「回信,我會帶柴雪去參加。」
「是,教父。」
穆十陵應完話,彎著腰,也不敢直接離開,等候發落。
遲遲沒等到命令,他偷偷將眼睛睜了條縫,抬眼看去,同池慎手中的西方金角翼龍對上眼,心裡咯噔一下,他復又閉眼,壓低了身子。
「剛才看到了嗎?」
「屬下在任務里傷了眼,來時只看清碎了一地的玻璃。」
他咽了口唾沫,不知自己答對了沒。
池慎摩挲著手裡的金角翼龍,命令道:「起來。」
「是,教父。」穆十陵直起身子,箍在左眼上的單鏡片玻璃,在他睜眼時,碎出點兒玻璃碴來。
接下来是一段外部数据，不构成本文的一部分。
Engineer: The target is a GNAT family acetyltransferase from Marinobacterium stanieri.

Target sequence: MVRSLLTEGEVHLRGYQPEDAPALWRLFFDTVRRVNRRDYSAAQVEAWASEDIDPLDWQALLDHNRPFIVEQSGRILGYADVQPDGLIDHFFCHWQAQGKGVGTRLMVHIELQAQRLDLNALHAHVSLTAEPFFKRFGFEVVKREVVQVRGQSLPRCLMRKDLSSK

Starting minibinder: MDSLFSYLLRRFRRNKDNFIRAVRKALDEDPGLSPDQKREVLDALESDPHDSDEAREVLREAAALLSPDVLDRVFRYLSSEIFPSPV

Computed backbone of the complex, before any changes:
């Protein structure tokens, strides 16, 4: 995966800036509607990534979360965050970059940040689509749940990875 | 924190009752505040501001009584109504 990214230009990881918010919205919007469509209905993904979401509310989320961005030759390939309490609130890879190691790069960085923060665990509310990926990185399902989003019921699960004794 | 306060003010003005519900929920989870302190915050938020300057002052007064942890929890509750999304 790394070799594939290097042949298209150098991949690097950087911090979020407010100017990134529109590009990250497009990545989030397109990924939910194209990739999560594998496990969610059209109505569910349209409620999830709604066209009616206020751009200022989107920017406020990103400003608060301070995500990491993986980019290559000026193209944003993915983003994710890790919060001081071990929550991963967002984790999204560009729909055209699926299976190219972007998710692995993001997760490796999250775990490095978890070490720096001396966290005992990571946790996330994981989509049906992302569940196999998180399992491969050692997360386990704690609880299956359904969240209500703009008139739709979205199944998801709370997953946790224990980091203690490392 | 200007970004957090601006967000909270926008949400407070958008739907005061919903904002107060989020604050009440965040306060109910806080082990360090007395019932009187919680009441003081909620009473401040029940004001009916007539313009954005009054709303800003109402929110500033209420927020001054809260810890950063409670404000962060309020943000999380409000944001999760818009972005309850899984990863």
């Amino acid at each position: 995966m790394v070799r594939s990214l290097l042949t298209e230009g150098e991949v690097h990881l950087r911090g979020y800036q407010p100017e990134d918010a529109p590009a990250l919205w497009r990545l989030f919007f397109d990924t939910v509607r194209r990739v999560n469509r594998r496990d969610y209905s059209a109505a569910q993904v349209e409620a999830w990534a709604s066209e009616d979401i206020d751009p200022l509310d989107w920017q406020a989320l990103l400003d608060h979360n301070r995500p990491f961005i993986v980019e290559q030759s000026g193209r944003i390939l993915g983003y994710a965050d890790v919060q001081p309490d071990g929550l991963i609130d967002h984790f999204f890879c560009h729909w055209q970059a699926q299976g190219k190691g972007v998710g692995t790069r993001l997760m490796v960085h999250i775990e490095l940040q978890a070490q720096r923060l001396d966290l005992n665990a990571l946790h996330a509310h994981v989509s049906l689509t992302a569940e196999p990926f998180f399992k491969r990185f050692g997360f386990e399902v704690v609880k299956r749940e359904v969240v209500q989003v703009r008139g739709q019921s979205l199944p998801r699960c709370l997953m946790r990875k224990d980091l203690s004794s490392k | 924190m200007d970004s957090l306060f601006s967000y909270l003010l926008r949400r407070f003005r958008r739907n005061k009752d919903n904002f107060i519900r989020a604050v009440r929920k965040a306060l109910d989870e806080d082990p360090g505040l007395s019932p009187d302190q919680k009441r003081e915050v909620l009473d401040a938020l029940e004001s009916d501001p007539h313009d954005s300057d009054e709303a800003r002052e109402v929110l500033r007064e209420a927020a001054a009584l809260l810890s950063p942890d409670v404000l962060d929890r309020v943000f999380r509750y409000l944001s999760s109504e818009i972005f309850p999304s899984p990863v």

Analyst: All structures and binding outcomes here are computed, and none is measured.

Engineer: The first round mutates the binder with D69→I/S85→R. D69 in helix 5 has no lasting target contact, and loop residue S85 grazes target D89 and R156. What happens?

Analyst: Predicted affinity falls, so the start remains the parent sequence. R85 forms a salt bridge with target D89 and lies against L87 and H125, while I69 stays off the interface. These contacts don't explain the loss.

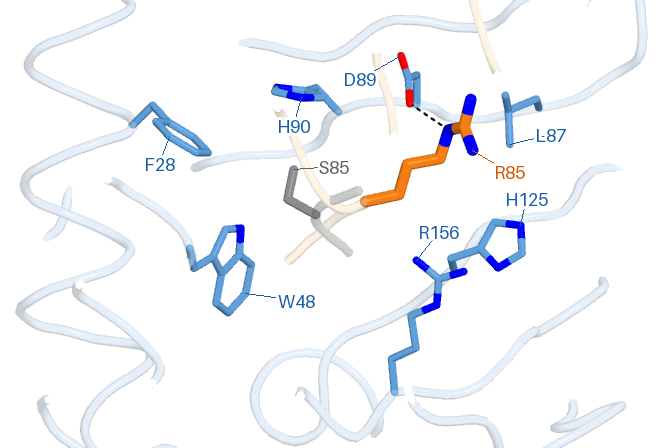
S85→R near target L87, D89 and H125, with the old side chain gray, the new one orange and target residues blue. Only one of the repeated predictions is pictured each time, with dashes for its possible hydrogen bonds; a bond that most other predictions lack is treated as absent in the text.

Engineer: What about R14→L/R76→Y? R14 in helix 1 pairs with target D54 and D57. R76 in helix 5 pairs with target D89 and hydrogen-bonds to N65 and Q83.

鏈條在臉頰邊晃動,最先讓他覺得冰冷的,是池慎的眼神。
他原型是只豺狼,化作人身也不算矮,至少有一米八六。
但教父的身高在他之上,一米九三的氣勢壓得他只想嗚咽。
恐慌之下,池慎卻驀地柔和了聲音,伸出手替他理了理衣領,又在他肩上拍了拍,「去叫司機把車開過來,回去給你配副好的眼鏡。」
「謝謝教父!」下顎時不時碰到稍硬的西裝襯衫袖口,穆十陵只想司機快些過來。
池慎回到莊園時,裡面的血腥味已經打掃乾淨。
他站在審訊室的門口,問身旁的人,「都說了些什麼?」
「教父,」佘文手裡拿著鞭子,對他行禮,直起身後便睜開了綠色的豎瞳,「城西的事,一字不落全招了。」
「門打開。」池慎說。
莊園就回來的路上,女傭掃乾淨了血。
佘文知他不喜血腥味,「裡面還沒打掃……」
「門打開。」又一聲已是加重了聲音。
他忙側身開了門,不大的審訊室里,濃厚的血腥味襲來,跟在池慎身後的穆十陵,被味道刺激地聳了聳鼻翼。
「嘁。」
他看過去,佘文眼裡的輕蔑大喇喇地擺在他面前。
穆十陵沒管他,緊跟在池慎身後三步遠處。
被佘文抗回來的男人吊在十字架上,四肢都被釘上了釘子,身上皆是鞭痕和燙傷,已是奄奄一息的狀態。
狼狽的男人聽見動靜,抬眼看見前面不遠處的池慎。